▸ TASK
Produce one exact copy of the records, no pictures.

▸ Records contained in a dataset
※ ※ ※

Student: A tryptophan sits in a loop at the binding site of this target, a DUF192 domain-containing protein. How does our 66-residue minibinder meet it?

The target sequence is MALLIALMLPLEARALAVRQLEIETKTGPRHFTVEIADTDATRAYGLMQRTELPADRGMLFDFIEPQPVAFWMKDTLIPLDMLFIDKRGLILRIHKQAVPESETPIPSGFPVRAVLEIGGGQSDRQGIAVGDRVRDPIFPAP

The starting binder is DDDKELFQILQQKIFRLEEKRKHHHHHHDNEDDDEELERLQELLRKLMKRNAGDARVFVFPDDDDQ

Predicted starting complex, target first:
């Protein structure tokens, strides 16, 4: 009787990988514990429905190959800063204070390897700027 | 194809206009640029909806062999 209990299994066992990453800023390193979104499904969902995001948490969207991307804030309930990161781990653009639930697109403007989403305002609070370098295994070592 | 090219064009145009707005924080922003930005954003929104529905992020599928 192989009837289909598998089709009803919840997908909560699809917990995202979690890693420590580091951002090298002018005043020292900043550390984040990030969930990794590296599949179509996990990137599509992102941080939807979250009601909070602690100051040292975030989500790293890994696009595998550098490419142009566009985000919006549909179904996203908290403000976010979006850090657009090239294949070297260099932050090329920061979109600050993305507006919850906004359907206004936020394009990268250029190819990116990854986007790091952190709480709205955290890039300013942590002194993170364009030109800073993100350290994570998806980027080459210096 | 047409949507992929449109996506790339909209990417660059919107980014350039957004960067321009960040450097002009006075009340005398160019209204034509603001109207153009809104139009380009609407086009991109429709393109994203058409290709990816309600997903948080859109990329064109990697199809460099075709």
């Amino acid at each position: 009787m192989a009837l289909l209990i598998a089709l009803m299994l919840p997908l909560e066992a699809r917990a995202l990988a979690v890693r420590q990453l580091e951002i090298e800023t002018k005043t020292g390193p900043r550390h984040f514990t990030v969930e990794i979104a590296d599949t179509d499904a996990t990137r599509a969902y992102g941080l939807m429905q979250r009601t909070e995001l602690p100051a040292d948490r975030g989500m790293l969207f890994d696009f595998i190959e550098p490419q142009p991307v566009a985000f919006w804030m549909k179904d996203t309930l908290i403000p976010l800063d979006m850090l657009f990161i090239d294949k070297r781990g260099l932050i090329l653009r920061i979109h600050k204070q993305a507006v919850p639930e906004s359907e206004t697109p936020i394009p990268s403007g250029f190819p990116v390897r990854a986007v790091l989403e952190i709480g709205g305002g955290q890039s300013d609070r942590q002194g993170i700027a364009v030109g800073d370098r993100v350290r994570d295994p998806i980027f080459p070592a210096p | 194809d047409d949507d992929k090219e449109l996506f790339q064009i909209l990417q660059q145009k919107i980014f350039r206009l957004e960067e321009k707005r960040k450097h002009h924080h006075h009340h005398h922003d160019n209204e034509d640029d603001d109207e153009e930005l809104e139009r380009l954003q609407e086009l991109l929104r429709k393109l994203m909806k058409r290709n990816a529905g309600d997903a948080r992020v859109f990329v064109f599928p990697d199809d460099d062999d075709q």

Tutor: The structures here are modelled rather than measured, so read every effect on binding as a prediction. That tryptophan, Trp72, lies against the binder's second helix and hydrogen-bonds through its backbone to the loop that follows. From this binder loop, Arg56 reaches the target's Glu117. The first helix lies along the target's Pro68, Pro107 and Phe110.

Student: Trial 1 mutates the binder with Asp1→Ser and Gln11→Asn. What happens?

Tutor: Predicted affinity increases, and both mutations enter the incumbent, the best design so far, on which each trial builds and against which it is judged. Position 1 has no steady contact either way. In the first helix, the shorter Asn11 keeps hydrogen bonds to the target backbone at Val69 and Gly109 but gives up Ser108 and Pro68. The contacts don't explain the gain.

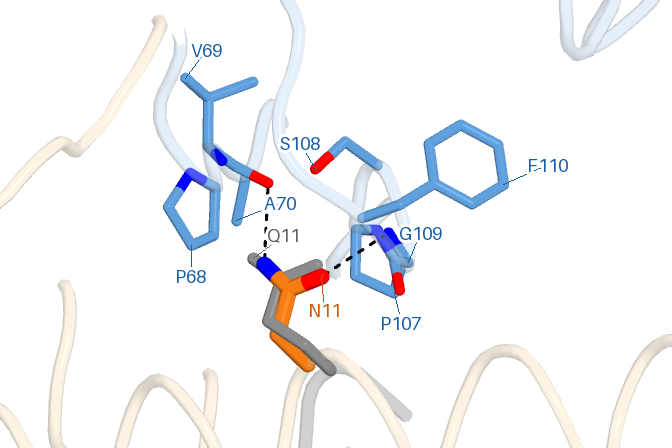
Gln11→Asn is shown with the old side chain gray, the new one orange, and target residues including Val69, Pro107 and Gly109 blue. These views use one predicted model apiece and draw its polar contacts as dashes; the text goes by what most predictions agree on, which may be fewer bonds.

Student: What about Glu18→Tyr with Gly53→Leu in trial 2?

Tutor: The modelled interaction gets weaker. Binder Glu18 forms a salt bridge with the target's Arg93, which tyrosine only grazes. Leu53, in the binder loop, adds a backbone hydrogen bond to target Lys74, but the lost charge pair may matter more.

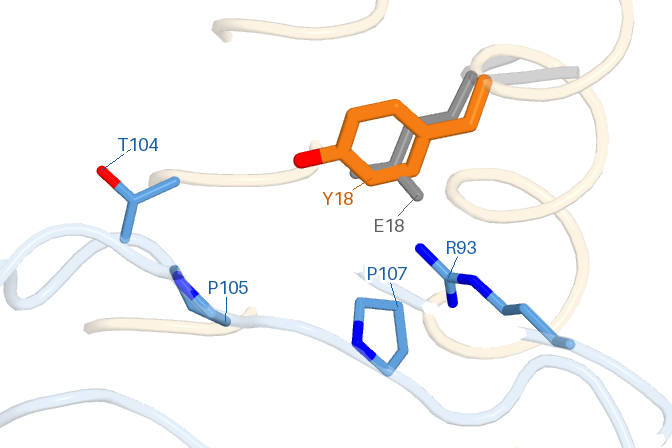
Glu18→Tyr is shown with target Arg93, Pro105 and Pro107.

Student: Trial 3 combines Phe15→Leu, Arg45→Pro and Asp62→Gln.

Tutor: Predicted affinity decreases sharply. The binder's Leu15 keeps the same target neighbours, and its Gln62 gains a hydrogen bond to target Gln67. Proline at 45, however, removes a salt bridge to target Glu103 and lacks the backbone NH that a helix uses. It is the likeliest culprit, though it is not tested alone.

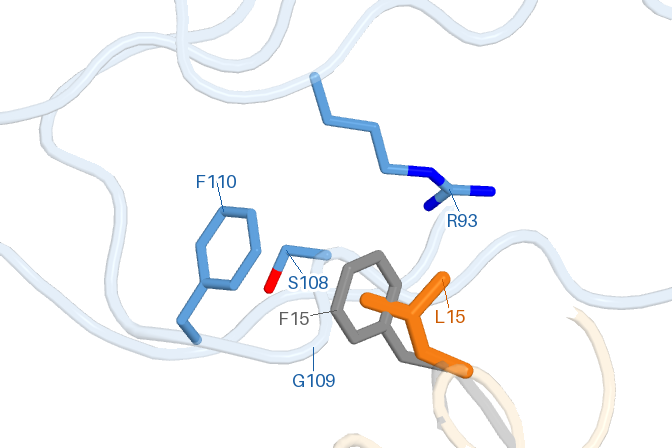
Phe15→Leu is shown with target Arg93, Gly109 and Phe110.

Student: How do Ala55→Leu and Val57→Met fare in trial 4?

※ ※ ※

▸ TASK RESULT
Student: A tryptophan sits in a loop at the binding site of this target, a DUF192 domain-containing protein. How does our 66-residue minibinder meet it?

The target sequence is MALLIALMLPLEARALAVRQLEIETKTGPRHFTVEIADTDATRAYGLMQRTELPADRGMLFDFIEPQPVAFWMKDTLIPLDMLFIDKRGLILRIHKQAVPESETPIPSGFPVRAVLEIGGGQSDRQGIAVGDRVRDPIFPAP

The starting binder is DDDKELFQILQQKIFRLEEKRKHHHHHHDNEDDDEELERLQELLRKLMKRNAGDARVFVFPDDDDQ

Predicted starting complex, target first:
């Protein structure tokens, strides 16, 4: 009787990988514990429905190959800063204070390897700027 | 194809206009640029909806062999 209990299994066992990453800023390193979104499904969902995001948490969207991307804030309930990161781990653009639930697109403007989403305002609070370098295994070592 | 090219064009145009707005924080922003930005954003929104529905992020599928 192989009837289909598998089709009803919840997908909560699809917990995202979690890693420590580091951002090298002018005043020292900043550390984040990030969930990794590296599949179509996990990137599509992102941080939807979250009601909070602690100051040292975030989500790293890994696009595998550098490419142009566009985000919006549909179904996203908290403000976010979006850090657009090239294949070297260099932050090329920061979109600050993305507006919850906004359907206004936020394009990268250029190819990116990854986007790091952190709480709205955290890039300013942590002194993170364009030109800073993100350290994570998806980027080459210096 | 047409949507992929449109996506790339909209990417660059919107980014350039957004960067321009960040450097002009006075009340005398160019209204034509603001109207153009809104139009380009609407086009991109429709393109994203058409290709990816309600997903948080859109990329064109990697199809460099075709």
């Amino acid at each position: 009787m192989a009837l289909l209990i598998a089709l009803m299994l919840p997908l909560e066992a699809r917990a995202l990988a979690v890693r420590q990453l580091e951002i090298e800023t002018k005043t020292g390193p900043r550390h984040f514990t990030v969930e990794i979104a590296d599949t179509d499904a996990t990137r599509a969902y992102g941080l939807m429905q979250r009601t909070e995001l602690p100051a040292d948490r975030g989500m790293l969207f890994d696009f595998i190959e550098p490419q142009p991307v566009a985000f919006w804030m549909k179904d996203t309930l908290i403000p976010l800063d979006m850090l657009f990161i090239d294949k070297r781990g260099l932050i090329l653009r920061i979109h600050k204070q993305a507006v919850p639930e906004s359907e206004t697109p936020i394009p990268s403007g250029f190819p990116v390897r990854a986007v790091l989403e952190i709480g709205g305002g955290q890039s300013d609070r942590q002194g993170i700027a364009v030109g800073d370098r993100v350290r994570d295994p998806i980027f080459p070592a210096p | 194809d047409d949507d992929k090219e449109l996506f790339q064009i909209l990417q660059q145009k919107i980014f350039r206009l957004e960067e321009k707005r960040k450097h002009h924080h006075h009340h005398h922003d160019n209204e034509d640029d603001d109207e153009e930005l809104e139009r380009l954003q609407e086009l991109l929104r429709k393109l994203m909806k058409r290709n990816a529905g309600d997903a948080r992020v859109f990329v064109f599928p990697d199809d460099d062999d075709q």

Tutor: The structures here are modelled rather than measured, so read every effect on binding as a prediction. That tryptophan, Trp72, lies against the binder's second helix and hydrogen-bonds through its backbone to the loop that follows. From this binder loop, Arg56 reaches the target's Glu117. The first helix lies along the target's Pro68, Pro107 and Phe110.

Student: Trial 1 mutates the binder with Asp1→Ser and Gln11→Asn. What happens?

Tutor: Predicted affinity increases, and both mutations enter the incumbent, the best design so far, on which each trial builds and against which it is judged. Position 1 has no steady contact either way. In the first helix, the shorter Asn11 keeps hydrogen bonds to the target backbone at Val69 and Gly109 but gives up Ser108 and Pro68. The contacts don't explain the gain.

Gln11→Asn is shown with the old side chain gray, the new one orange, and target residues including Val69, Pro107 and Gly109 blue. These views use one predicted model apiece and draw its polar contacts as dashes; the text goes by what most predictions agree on, which may be fewer bonds.

Student: What about Glu18→Tyr with Gly53→Leu in trial 2?

Tutor: The modelled interaction gets weaker. Binder Glu18 forms a salt bridge with the target's Arg93, which tyrosine only grazes. Leu53, in the binder loop, adds a backbone hydrogen bond to target Lys74, but the lost charge pair may matter more.

Glu18→Tyr is shown with target Arg93, Pro105 and Pro107.

Student: Trial 3 combines Phe15→Leu, Arg45→Pro and Asp62→Gln.

Tutor: Predicted affinity decreases sharply. The binder's Leu15 keeps the same target neighbours, and its Gln62 gains a hydrogen bond to target Gln67. Proline at 45, however, removes a salt bridge to target Glu103 and lacks the backbone NH that a helix uses. It is the likeliest culprit, though it is not tested alone.

Phe15→Leu is shown with target Arg93, Gly109 and Phe110.

Student: How do Ala55→Leu and Val57→Met fare in trial 4?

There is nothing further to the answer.